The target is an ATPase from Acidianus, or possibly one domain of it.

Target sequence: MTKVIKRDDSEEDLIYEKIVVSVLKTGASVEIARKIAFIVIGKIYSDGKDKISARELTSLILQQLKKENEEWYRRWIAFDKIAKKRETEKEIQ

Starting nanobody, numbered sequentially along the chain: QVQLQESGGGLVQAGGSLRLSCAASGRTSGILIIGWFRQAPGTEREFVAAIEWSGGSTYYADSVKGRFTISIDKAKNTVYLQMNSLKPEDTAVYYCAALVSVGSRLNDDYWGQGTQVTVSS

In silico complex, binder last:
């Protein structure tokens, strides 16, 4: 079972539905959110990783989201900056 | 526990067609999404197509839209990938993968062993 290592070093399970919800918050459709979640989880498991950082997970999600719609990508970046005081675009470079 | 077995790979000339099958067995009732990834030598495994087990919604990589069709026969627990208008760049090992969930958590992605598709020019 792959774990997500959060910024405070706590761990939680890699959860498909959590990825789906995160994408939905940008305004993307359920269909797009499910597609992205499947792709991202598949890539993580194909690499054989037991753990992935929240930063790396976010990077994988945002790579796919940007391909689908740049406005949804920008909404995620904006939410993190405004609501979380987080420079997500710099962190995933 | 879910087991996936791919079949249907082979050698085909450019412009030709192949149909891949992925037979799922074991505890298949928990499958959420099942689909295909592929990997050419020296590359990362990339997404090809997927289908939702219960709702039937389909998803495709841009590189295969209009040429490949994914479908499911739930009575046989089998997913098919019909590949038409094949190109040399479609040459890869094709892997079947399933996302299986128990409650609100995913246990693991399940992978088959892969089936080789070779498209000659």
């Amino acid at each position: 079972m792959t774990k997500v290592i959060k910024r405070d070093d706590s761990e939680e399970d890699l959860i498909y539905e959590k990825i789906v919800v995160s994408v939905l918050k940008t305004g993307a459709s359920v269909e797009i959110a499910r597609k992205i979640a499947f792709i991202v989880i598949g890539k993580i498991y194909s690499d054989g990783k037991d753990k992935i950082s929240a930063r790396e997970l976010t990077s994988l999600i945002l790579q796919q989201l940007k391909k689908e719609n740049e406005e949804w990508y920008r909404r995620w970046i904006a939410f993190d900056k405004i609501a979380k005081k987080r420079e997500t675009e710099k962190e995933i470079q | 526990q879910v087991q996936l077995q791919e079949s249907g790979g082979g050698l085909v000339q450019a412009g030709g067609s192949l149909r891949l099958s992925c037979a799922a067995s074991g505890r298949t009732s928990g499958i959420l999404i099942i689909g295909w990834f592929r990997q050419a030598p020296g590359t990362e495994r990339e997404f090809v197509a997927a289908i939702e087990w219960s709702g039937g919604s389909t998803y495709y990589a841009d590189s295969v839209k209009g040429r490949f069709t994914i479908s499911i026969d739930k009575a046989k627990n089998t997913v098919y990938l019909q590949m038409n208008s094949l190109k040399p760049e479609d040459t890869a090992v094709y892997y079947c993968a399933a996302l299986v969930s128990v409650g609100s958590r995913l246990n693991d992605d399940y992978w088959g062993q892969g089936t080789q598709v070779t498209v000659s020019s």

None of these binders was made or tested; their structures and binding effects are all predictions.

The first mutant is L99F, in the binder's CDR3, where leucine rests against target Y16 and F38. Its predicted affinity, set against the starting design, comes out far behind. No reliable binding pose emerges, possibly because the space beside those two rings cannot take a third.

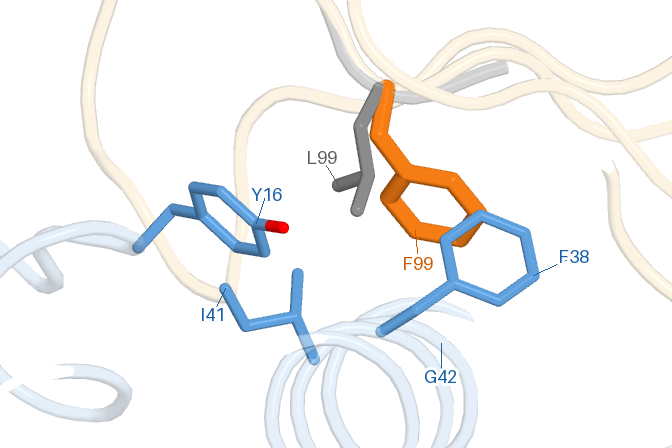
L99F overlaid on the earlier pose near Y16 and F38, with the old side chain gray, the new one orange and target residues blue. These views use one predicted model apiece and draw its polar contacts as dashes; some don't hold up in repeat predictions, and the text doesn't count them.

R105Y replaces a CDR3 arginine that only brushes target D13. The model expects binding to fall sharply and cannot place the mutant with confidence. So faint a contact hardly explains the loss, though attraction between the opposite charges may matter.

☆ ☆ ☆

Exercise brief: Output the first line of the entries above and every line after it, exactly as written, ending with the line that contains "In silico complex, binder".

Result for this exercise:
The target is an ATPase from Acidianus, or possibly one domain of it.

Target sequence: MTKVIKRDDSEEDLIYEKIVVSVLKTGASVEIARKIAFIVIGKIYSDGKDKISARELTSLILQQLKKENEEWYRRWIAFDKIAKKRETEKEIQ

Starting nanobody, numbered sequentially along the chain: QVQLQESGGGLVQAGGSLRLSCAASGRTSGILIIGWFRQAPGTEREFVAAIEWSGGSTYYADSVKGRFTISIDKAKNTVYLQMNSLKPEDTAVYYCAALVSVGSRLNDDYWGQGTQVTVSS

In silico complex, binder last:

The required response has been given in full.